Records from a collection
****************
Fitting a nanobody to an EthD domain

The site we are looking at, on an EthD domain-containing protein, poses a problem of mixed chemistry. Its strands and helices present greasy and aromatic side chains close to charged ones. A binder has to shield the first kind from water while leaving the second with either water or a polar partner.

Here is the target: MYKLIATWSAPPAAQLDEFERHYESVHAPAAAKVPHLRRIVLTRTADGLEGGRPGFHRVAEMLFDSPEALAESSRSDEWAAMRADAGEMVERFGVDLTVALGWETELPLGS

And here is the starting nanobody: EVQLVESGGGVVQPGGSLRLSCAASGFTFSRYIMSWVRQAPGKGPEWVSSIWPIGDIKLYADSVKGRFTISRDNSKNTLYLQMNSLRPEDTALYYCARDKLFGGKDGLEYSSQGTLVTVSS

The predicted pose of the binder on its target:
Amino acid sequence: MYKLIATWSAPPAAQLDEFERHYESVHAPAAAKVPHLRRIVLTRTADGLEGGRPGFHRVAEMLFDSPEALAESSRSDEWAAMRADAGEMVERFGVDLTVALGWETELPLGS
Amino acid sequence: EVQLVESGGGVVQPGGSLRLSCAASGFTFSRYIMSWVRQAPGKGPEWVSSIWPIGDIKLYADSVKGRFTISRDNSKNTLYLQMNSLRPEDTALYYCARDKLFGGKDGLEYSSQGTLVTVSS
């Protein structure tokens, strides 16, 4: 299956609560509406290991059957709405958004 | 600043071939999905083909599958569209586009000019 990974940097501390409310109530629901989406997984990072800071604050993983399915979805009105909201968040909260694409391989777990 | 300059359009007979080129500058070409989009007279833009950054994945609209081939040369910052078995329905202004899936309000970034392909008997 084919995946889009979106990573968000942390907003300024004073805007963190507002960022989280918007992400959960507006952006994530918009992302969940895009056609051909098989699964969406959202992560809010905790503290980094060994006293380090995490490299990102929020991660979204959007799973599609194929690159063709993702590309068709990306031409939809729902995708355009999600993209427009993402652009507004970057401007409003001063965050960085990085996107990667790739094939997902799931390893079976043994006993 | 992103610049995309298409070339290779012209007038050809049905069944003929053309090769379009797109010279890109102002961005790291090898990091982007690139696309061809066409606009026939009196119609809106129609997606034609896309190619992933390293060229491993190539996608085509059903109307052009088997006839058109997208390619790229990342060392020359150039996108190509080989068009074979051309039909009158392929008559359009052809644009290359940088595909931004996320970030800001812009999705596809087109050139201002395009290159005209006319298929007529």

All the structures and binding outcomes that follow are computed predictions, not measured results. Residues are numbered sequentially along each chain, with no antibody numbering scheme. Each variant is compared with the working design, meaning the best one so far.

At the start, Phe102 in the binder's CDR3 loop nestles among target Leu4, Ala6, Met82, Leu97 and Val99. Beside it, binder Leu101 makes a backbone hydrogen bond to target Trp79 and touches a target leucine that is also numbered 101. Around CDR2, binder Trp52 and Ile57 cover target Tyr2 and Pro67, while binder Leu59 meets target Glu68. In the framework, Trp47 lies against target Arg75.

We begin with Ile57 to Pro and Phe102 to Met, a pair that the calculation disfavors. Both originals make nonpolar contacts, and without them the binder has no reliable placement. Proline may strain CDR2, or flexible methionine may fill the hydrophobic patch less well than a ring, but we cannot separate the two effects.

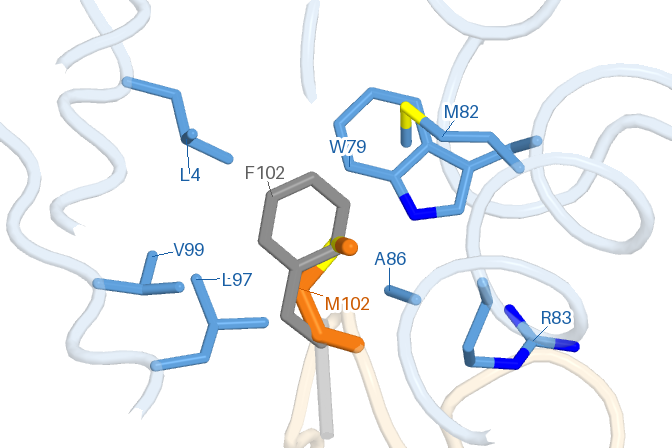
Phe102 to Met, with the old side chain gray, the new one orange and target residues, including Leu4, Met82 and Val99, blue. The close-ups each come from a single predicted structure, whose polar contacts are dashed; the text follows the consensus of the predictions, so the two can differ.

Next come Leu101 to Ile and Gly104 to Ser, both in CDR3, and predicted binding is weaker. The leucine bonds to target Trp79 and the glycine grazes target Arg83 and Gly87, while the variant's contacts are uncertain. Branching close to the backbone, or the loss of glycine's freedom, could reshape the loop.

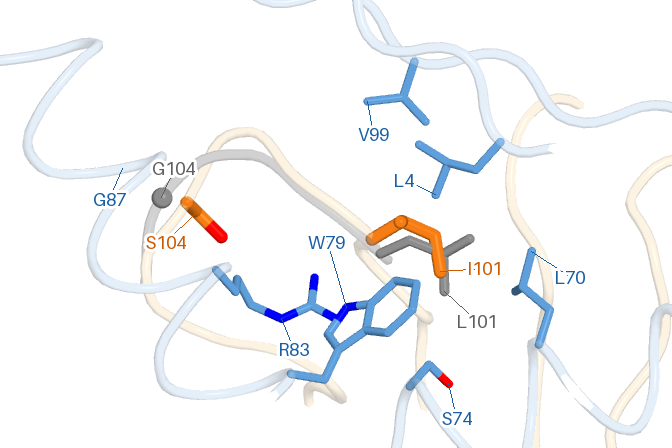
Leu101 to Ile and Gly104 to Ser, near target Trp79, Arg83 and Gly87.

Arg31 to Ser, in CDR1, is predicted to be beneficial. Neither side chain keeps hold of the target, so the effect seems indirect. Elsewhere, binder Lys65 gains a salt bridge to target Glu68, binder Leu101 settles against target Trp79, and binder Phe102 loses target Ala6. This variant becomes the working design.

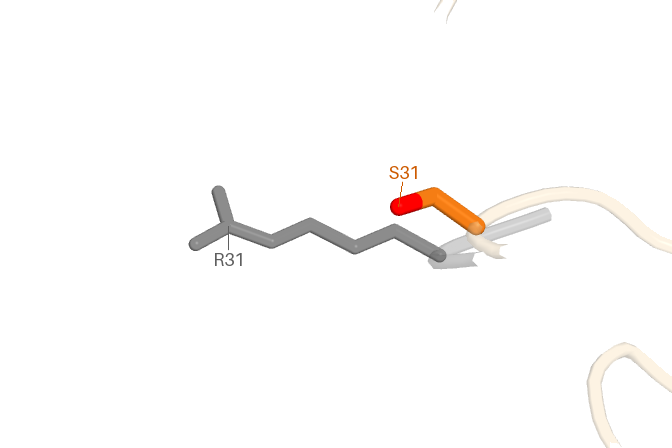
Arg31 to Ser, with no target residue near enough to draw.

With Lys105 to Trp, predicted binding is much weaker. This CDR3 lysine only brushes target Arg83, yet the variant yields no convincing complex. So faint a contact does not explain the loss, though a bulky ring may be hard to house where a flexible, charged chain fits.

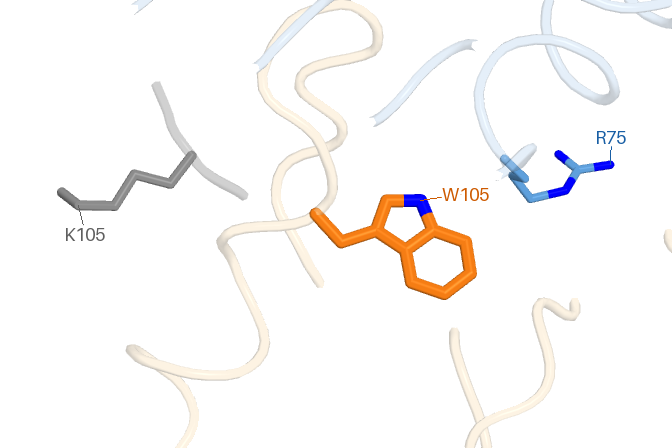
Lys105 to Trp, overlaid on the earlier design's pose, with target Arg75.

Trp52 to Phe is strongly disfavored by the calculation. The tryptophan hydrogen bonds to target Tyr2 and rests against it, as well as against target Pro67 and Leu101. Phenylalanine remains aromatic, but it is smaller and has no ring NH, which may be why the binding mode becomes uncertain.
****************
* What you should do *
Could you return all lines from the records that include the word "loss"?

* Result for this exercise *
Next come Leu101 to Ile and Gly104 to Ser, both in CDR3, and predicted binding is weaker. The leucine bonds to target Trp79 and the glycine grazes target Arg83 and Gly87, while the variant's contacts are uncertain. Branching close to the backbone, or the loss of glycine's freedom, could reshape the loop.
With Lys105 to Trp, predicted binding is much weaker. This CDR3 lysine only brushes target Arg83, yet the variant yields no convincing complex. So faint a contact does not explain the loss, though a bulky ring may be hard to house where a flexible, charged chain fits.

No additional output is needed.